> **TASK DESCRIPTION**
Make an exact copy of the records, and keep the pictures out of it.

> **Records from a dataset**
- - -

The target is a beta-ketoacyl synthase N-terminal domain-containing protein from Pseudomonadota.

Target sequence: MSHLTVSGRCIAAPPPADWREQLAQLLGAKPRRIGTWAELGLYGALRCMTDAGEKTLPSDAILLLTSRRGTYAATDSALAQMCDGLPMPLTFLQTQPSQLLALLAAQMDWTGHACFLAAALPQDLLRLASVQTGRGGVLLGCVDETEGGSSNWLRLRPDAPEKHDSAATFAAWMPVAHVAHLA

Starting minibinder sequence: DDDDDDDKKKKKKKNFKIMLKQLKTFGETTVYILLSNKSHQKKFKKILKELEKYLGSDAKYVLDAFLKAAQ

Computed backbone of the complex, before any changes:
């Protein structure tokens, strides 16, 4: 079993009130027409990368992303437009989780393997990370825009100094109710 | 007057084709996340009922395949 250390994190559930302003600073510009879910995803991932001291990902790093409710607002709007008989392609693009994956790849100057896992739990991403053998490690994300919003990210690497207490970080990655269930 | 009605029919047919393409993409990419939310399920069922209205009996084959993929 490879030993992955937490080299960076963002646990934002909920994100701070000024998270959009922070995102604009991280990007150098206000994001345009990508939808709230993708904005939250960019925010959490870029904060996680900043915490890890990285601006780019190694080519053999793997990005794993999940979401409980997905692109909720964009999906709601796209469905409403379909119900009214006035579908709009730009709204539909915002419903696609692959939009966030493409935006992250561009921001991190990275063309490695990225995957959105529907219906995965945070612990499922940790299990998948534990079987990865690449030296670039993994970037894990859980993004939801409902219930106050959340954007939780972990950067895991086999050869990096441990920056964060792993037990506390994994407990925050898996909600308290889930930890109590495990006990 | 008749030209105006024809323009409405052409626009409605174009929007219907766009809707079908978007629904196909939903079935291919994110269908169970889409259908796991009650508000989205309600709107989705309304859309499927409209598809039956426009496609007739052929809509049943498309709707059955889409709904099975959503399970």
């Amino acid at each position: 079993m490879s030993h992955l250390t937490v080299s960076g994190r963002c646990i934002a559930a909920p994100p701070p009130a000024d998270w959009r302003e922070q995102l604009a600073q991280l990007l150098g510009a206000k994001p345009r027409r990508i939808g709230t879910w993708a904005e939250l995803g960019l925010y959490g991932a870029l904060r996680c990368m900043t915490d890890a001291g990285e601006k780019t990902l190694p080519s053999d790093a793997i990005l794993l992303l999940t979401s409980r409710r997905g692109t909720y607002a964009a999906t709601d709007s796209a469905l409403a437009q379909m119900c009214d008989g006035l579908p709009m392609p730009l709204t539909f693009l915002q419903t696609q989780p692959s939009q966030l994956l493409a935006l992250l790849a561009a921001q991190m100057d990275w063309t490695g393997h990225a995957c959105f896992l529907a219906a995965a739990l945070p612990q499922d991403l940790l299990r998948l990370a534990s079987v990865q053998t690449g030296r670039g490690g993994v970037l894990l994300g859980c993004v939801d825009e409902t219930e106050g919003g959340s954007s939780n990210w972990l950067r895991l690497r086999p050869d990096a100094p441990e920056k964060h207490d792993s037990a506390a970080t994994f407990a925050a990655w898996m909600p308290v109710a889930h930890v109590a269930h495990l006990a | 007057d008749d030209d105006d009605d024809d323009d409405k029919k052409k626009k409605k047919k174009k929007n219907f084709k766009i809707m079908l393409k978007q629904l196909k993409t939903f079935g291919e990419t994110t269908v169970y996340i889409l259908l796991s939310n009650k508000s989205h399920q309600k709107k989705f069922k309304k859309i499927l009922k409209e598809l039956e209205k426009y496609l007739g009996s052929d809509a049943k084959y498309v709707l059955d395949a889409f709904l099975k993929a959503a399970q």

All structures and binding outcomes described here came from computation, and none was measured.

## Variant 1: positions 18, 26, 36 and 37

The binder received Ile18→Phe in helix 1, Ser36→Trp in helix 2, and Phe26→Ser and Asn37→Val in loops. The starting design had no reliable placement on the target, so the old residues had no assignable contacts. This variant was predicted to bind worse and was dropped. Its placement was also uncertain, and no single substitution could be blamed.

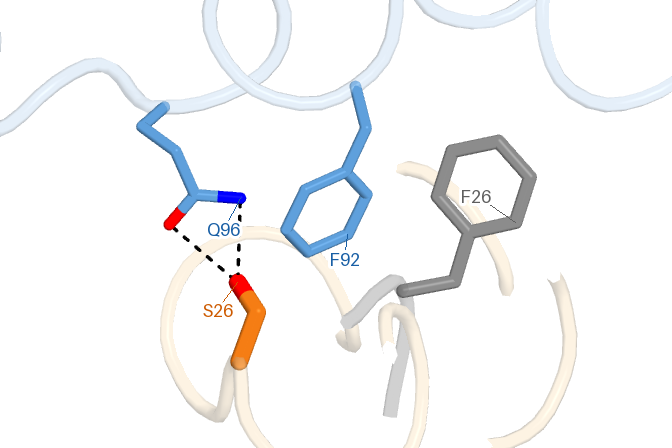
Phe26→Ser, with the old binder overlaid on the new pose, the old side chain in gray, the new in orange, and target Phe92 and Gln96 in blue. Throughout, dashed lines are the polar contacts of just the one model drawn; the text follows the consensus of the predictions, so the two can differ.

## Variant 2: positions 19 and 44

- - -

> **EXERCISE ANSWER**
The target is a beta-ketoacyl synthase N-terminal domain-containing protein from Pseudomonadota.

Target sequence: MSHLTVSGRCIAAPPPADWREQLAQLLGAKPRRIGTWAELGLYGALRCMTDAGEKTLPSDAILLLTSRRGTYAATDSALAQMCDGLPMPLTFLQTQPSQLLALLAAQMDWTGHACFLAAALPQDLLRLASVQTGRGGVLLGCVDETEGGSSNWLRLRPDAPEKHDSAATFAAWMPVAHVAHLA

Starting minibinder sequence: DDDDDDDKKKKKKKNFKIMLKQLKTFGETTVYILLSNKSHQKKFKKILKELEKYLGSDAKYVLDAFLKAAQ

Computed backbone of the complex, before any changes:
């Protein structure tokens, strides 16, 4: 079993009130027409990368992303437009989780393997990370825009100094109710 | 007057084709996340009922395949 250390994190559930302003600073510009879910995803991932001291990902790093409710607002709007008989392609693009994956790849100057896992739990991403053998490690994300919003990210690497207490970080990655269930 | 009605029919047919393409993409990419939310399920069922209205009996084959993929 490879030993992955937490080299960076963002646990934002909920994100701070000024998270959009922070995102604009991280990007150098206000994001345009990508939808709230993708904005939250960019925010959490870029904060996680900043915490890890990285601006780019190694080519053999793997990005794993999940979401409980997905692109909720964009999906709601796209469905409403379909119900009214006035579908709009730009709204539909915002419903696609692959939009966030493409935006992250561009921001991190990275063309490695990225995957959105529907219906995965945070612990499922940790299990998948534990079987990865690449030296670039993994970037894990859980993004939801409902219930106050959340954007939780972990950067895991086999050869990096441990920056964060792993037990506390994994407990925050898996909600308290889930930890109590495990006990 | 008749030209105006024809323009409405052409626009409605174009929007219907766009809707079908978007629904196909939903079935291919994110269908169970889409259908796991009650508000989205309600709107989705309304859309499927409209598809039956426009496609007739052929809509049943498309709707059955889409709904099975959503399970």
């Amino acid at each position: 079993m490879s030993h992955l250390t937490v080299s960076g994190r963002c646990i934002a559930a909920p994100p701070p009130a000024d998270w959009r302003e922070q995102l604009a600073q991280l990007l150098g510009a206000k994001p345009r027409r990508i939808g709230t879910w993708a904005e939250l995803g960019l925010y959490g991932a870029l904060r996680c990368m900043t915490d890890a001291g990285e601006k780019t990902l190694p080519s053999d790093a793997i990005l794993l992303l999940t979401s409980r409710r997905g692109t909720y607002a964009a999906t709601d709007s796209a469905l409403a437009q379909m119900c009214d008989g006035l579908p709009m392609p730009l709204t539909f693009l915002q419903t696609q989780p692959s939009q966030l994956l493409a935006l992250l790849a561009a921001q991190m100057d990275w063309t490695g393997h990225a995957c959105f896992l529907a219906a995965a739990l945070p612990q499922d991403l940790l299990r998948l990370a534990s079987v990865q053998t690449g030296r670039g490690g993994v970037l894990l994300g859980c993004v939801d825009e409902t219930e106050g919003g959340s954007s939780n990210w972990l950067r895991l690497r086999p050869d990096a100094p441990e920056k964060h207490d792993s037990a506390a970080t994994f407990a925050a990655w898996m909600p308290v109710a889930h930890v109590a269930h495990l006990a | 007057d008749d030209d105006d009605d024809d323009d409405k029919k052409k626009k409605k047919k174009k929007n219907f084709k766009i809707m079908l393409k978007q629904l196909k993409t939903f079935g291919e990419t994110t269908v169970y996340i889409l259908l796991s939310n009650k508000s989205h399920q309600k709107k989705f069922k309304k859309i499927l009922k409209e598809l039956e209205k426009y496609l007739g009996s052929d809509a049943k084959y498309v709707l059955d395949a889409f709904l099975k993929a959503a399970q």

All structures and binding outcomes described here came from computation, and none was measured.

## Variant 1: positions 18, 26, 36 and 37

The binder received Ile18→Phe in helix 1, Ser36→Trp in helix 2, and Phe26→Ser and Asn37→Val in loops. The starting design had no reliable placement on the target, so the old residues had no assignable contacts. This variant was predicted to bind worse and was dropped. Its placement was also uncertain, and no single substitution could be blamed.

Phe26→Ser, with the old binder overlaid on the new pose, the old side chain in gray, the new in orange, and target Phe92 and Gln96 in blue. Throughout, dashed lines are the polar contacts of just the one model drawn; the text follows the consensus of the predictions, so the two can differ.

## Variant 2: positions 19 and 44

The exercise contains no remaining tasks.